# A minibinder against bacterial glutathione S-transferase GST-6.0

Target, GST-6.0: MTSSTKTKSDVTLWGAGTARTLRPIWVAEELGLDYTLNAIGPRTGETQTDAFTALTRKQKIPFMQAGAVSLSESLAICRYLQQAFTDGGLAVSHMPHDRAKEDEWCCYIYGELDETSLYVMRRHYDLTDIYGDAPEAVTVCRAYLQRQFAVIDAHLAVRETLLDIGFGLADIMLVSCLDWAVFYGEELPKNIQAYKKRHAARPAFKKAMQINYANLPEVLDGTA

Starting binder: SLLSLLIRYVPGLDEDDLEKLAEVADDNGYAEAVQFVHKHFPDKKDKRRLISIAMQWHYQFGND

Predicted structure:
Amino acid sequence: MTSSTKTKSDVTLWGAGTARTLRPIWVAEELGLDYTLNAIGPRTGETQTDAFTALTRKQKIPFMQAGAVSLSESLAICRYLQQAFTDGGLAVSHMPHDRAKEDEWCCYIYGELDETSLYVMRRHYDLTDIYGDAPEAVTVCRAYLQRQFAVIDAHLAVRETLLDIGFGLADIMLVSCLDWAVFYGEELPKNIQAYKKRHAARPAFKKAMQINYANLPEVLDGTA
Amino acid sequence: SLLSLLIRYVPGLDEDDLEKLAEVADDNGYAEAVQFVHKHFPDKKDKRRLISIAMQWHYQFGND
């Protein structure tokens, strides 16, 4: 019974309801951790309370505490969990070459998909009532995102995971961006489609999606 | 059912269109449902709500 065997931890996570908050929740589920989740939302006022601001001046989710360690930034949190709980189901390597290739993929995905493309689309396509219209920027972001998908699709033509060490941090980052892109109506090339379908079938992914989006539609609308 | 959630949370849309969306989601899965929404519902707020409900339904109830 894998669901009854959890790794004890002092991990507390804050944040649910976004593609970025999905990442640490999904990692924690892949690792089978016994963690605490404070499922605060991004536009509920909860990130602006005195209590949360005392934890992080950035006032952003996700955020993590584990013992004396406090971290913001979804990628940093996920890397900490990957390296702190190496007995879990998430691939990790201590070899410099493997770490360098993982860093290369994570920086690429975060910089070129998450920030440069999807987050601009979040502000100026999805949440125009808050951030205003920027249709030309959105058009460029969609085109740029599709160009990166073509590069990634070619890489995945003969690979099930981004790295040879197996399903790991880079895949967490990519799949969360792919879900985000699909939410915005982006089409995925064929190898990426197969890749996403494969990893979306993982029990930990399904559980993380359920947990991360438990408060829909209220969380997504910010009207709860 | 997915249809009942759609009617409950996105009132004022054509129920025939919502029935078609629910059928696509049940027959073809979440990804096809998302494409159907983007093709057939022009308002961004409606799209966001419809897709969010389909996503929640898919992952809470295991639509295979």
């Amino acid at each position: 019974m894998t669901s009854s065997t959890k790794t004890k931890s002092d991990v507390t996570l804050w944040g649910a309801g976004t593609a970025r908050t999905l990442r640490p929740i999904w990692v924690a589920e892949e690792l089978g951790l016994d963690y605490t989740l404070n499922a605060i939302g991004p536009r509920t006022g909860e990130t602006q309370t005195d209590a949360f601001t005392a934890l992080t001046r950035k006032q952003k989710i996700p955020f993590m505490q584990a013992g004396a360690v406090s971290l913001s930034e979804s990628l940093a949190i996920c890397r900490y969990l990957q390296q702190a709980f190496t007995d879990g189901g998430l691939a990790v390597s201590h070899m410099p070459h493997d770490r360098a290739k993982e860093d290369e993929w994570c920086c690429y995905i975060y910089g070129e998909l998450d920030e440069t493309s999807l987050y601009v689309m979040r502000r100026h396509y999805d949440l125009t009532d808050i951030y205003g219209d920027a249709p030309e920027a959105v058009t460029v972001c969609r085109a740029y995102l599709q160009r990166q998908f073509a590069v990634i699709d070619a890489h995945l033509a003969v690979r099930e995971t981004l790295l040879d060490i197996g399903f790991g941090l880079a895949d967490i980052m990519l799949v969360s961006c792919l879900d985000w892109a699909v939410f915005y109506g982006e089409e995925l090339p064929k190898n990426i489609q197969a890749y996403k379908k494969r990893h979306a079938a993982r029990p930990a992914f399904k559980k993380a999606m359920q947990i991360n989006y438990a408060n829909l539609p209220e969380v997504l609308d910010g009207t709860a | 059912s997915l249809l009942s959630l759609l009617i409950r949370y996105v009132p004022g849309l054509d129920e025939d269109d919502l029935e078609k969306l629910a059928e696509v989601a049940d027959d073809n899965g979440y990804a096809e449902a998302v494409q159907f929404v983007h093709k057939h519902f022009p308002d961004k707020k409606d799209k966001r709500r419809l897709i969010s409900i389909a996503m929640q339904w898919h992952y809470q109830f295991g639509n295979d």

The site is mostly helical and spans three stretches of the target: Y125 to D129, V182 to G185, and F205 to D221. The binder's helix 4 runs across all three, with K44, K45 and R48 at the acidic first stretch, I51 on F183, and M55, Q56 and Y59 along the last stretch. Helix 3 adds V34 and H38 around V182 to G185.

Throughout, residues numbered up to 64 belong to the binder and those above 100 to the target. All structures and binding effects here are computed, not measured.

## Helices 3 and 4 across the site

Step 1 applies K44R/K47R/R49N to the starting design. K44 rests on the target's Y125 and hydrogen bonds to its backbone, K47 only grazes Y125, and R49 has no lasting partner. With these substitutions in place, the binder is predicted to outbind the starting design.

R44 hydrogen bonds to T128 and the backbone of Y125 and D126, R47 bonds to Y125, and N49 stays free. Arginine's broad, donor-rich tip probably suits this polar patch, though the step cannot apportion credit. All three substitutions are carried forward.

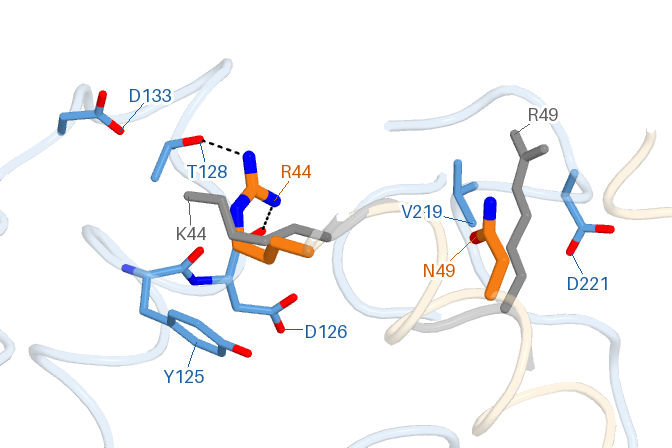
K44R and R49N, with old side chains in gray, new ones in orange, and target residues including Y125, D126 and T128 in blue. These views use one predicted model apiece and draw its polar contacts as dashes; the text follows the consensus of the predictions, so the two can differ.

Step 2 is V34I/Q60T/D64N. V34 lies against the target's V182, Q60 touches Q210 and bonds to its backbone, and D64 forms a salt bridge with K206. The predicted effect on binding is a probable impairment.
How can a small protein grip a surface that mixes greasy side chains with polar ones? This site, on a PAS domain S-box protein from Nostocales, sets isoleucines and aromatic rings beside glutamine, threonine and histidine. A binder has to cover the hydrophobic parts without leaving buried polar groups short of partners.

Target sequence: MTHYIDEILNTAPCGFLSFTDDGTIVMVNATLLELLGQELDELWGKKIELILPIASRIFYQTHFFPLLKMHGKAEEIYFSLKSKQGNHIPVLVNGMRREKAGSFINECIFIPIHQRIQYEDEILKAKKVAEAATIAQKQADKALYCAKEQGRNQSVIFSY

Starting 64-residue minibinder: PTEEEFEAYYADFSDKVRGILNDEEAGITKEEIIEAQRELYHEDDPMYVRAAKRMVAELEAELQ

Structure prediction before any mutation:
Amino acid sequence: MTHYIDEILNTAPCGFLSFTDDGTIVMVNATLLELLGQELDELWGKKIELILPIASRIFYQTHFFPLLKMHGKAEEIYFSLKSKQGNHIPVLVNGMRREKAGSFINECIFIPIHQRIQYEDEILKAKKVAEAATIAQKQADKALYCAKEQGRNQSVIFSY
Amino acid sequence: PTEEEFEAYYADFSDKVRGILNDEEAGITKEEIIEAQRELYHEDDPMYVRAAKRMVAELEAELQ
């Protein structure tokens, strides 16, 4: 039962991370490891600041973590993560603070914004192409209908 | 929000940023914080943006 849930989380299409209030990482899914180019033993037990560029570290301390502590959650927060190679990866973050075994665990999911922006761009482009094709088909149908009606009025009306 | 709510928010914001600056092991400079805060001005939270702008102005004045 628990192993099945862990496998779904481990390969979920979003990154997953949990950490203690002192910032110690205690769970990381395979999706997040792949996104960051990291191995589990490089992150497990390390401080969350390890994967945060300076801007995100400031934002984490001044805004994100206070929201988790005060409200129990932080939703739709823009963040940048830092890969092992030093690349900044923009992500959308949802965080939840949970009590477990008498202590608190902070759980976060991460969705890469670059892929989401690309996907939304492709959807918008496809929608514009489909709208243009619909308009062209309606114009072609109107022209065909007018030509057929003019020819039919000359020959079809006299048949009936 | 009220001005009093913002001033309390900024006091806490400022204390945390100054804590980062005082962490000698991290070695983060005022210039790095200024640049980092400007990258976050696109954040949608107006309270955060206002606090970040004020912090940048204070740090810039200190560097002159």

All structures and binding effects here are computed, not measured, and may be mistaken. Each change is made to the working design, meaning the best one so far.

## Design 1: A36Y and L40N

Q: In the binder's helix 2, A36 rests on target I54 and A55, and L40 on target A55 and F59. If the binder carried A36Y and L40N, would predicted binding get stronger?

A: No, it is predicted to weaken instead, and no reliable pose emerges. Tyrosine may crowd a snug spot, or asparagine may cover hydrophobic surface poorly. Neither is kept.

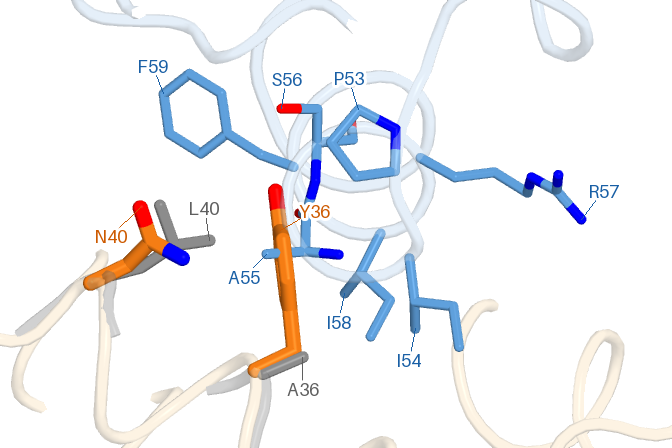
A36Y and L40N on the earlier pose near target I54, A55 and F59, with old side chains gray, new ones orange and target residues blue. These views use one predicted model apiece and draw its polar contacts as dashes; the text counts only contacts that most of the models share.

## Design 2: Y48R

========================

● **EXERCISE BRIEF**:
Search the data for the string "here" and say how many lines include it, giving only the number.

● **RESULT OF THE TASK**:
2